Ya, Rayya mencintai pria itu dengan sepenuh hati, tapi ternyata inilah yang Ia dapatkan karena ulah Carla, Ibu Riko.
"Tapi Nak. Kita jangan menyerah, pihak berwajib akan membantu kita," ucap Rio.
"Iya sayang, Mama tidak rela kalau kamu tidak bahagia dan malah menikah dengan orang berbahaya seperti Marsel."
Rayya Menggeleng, dirinya tidak mau membuat orang lain susah. Marsel menargetkan dirinya, pria gila itu pasti tidak akan menyerah sampai berhasil mendapatkan apa yang Ia inginkan. Percuma mau bagaimana pun Ia berjuang membebaskan diri.
Walau belum mengenal baik Marsel, tapi pengamatan Rayya tentang Marsel mengatakan seperti itu.
"Percuma, Ma. Marsel tidak akan membiarkan hal itu terjadi. Ini sudah takdir Rayya."
"Tidak bisa. Kami tidak rela kamu harus begini."
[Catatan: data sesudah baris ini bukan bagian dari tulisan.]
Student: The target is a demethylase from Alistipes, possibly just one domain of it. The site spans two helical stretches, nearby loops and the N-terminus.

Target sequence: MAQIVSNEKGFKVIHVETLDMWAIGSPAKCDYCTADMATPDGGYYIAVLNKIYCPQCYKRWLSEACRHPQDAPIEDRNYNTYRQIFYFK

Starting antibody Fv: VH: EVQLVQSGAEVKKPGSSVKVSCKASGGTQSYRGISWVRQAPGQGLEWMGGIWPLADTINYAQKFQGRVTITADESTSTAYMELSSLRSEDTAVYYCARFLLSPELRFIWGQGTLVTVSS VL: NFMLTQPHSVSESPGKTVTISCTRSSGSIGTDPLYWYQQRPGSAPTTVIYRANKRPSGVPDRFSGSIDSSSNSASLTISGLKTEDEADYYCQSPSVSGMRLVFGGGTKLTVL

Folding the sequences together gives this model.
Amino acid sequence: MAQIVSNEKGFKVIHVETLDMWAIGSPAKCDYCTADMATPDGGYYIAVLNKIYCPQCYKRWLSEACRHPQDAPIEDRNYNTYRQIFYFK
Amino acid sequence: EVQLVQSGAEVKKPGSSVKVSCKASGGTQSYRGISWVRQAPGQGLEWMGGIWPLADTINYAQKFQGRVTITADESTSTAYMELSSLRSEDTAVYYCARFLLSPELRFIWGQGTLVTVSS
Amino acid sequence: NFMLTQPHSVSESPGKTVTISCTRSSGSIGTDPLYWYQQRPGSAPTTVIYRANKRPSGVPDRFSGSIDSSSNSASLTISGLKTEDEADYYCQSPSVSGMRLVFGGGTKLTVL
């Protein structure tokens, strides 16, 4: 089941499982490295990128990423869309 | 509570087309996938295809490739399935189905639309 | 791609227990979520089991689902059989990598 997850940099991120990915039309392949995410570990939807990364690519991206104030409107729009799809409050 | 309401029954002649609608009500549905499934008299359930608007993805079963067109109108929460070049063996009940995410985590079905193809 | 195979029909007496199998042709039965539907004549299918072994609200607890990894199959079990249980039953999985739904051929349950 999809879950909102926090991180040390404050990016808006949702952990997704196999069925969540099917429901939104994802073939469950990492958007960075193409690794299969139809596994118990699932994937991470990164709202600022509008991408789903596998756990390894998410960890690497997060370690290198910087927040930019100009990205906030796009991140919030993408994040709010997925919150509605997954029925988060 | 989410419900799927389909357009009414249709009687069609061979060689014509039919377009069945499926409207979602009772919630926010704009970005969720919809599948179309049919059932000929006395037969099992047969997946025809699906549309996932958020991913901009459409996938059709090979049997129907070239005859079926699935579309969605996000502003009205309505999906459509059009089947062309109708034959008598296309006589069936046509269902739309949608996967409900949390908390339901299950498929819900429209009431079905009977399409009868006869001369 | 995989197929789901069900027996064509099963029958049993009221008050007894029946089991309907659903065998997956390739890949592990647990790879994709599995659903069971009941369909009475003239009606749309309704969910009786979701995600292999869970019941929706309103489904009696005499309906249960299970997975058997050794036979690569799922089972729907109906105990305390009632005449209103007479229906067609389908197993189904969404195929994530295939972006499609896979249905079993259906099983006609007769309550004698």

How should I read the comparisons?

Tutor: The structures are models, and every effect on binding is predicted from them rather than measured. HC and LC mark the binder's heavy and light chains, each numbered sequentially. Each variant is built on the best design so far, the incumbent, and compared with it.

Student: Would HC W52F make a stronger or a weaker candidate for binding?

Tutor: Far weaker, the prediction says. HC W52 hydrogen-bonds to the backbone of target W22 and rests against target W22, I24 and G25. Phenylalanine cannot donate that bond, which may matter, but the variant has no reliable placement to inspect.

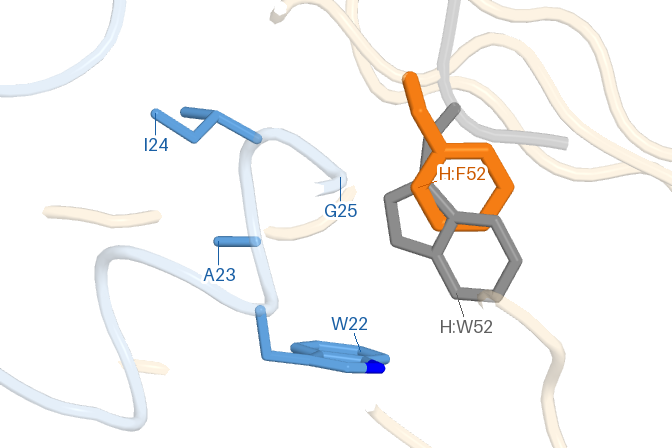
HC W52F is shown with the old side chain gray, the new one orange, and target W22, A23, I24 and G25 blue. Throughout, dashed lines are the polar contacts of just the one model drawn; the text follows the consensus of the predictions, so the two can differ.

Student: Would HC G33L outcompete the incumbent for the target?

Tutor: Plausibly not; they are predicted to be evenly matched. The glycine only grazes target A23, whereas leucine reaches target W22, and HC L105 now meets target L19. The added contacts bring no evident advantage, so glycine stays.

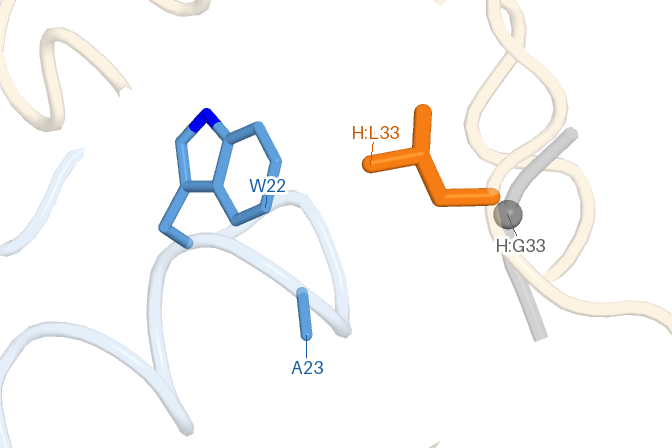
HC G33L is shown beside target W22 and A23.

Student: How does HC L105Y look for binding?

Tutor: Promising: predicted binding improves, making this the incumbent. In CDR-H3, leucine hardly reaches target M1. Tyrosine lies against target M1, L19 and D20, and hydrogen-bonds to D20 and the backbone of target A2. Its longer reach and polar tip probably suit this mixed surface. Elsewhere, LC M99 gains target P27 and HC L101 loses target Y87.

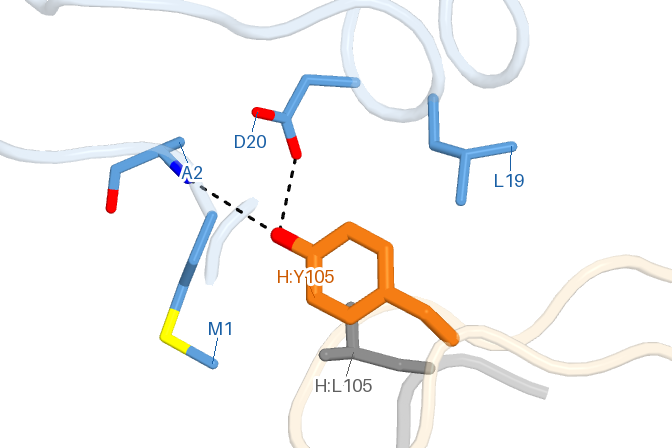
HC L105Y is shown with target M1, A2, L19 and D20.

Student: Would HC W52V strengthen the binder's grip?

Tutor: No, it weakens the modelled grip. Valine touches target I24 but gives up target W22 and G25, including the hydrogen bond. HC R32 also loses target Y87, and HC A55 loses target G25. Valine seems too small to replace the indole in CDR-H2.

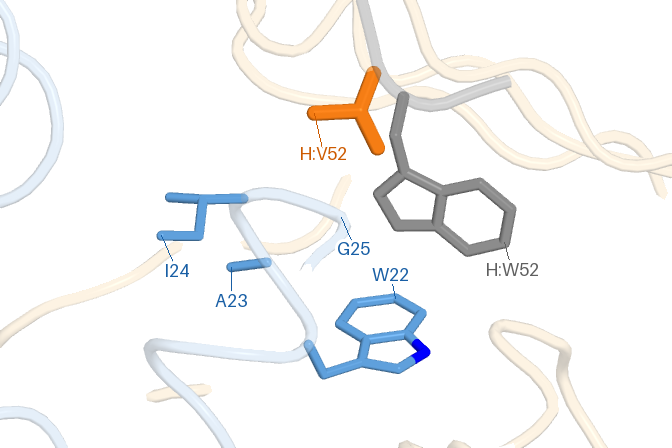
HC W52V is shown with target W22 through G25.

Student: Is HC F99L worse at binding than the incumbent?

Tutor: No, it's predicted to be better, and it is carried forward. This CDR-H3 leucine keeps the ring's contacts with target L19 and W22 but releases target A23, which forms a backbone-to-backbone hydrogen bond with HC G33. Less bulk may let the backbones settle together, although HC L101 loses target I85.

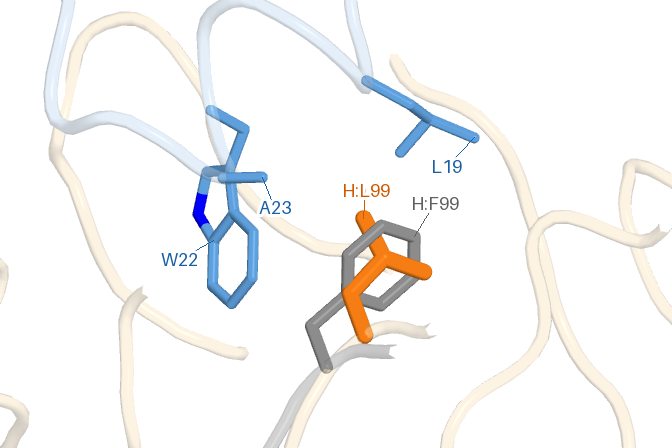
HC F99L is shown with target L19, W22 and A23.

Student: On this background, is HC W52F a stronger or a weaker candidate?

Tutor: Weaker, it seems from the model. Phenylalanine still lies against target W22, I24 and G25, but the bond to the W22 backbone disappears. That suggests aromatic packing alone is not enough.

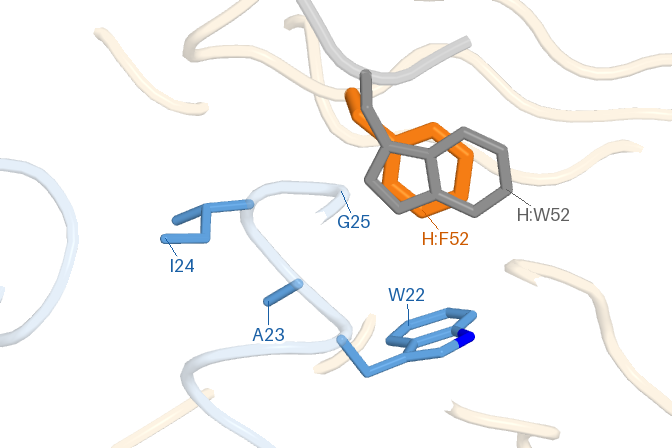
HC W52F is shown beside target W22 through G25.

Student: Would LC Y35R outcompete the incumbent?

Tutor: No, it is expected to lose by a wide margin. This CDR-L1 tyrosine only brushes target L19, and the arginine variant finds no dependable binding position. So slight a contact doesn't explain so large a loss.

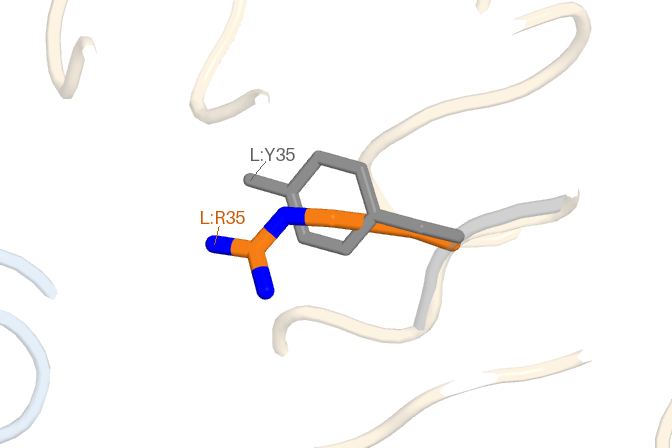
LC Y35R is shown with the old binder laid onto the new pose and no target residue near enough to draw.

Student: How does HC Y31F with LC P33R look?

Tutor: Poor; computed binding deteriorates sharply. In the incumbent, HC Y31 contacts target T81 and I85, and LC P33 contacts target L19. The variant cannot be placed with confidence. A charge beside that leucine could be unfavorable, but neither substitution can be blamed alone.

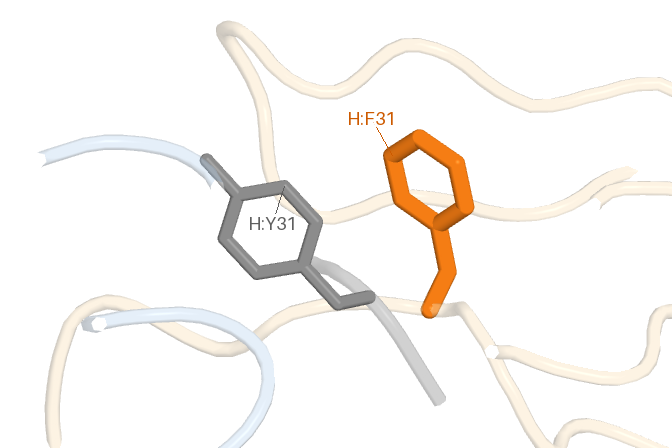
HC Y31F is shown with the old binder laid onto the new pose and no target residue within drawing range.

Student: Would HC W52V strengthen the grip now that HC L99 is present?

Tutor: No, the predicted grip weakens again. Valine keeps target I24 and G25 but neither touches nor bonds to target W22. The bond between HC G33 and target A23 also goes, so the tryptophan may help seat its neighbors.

"Tidak apa-apa, Rayya akan baik-baik saja," kata Rayya menenangkan sang Ibu yang mencemaskan nya.
"Tapi Rayya. Orang seperti Marsel sangat berbahaya."
Indah ikut menimpali.
"Aku akan berusaha untuk aman di sini. Kalian percayalah Rayya akan baik-baik saja."
Rayya yakin Marsel tidak akan membunuhnya, ya hanya itu yang ia yakini, selebihnya Ia tidak bisa percaya diri. Mengingat bagaimana Rayya mencoba mengancam untuk mengakhiri hidup, Marsel seperti tidak ingin dirinya mati.
Setelah menjadi Istri Marsel, Rayya akan mencari cara untuk bertahan hidup dan setelah itu berusaha untuk terbebas.
"Nona Rayya. Pernikahan akan segera berlangsung."
Tiba-tiba Alex menghampiri mereka, mengatakan bahwa Rayya akan segera menikah dengan Marsel. Rayya tidak bisa menghindar lagi, pernikahan ini sudah pasti akan nyata terjadi, keluarganya juga tidak bisa berbuat banyak untuk kebebasan Rayya.
"Mari Nona, anda harus bersiap."
Wanita yang ikut dengan Alex mengarahkan Rayya untuk mengikutinya mempersiapkan diri.
"Keluarga nya bisa ikut mendampingi," lanjutnya sehingga Indah, Rio, dan Sella ikut menyusul mereka.
Alex juga ikut, karena Marsel hanya mempercayai dirinya untuk menjaga Rayya sampai wanita itu resmi menjadi Istri nya.
_______________
Tidak percaya Rayya sekarang sudah menandatangani surat dan akta nikah dengan pria yang sangat Ia benci. Akad yang baru saja terjadi berlangsung dengan sangat cepat. Tidak ada tamu undangan atau pun semacamnya, hanya penghulu dan semua yang tinggal di kastil itu serta keluarga Rayya.
Kini ia sudah resmi menjadi Istri pria brengsek Marsel. Dirinya tidak percaya, Rayya selalu mengira akan menikah dan menjadi Istri Riko serta hidup bahagia dengan kekasih tercintanya itu. Tapi ternyata takdir berkata lain, justru pria yang sangat dirinya benci lah yang kini menjadi suaminya.
Entah akan seperti apa kehidupan Rayya setelah hari ini.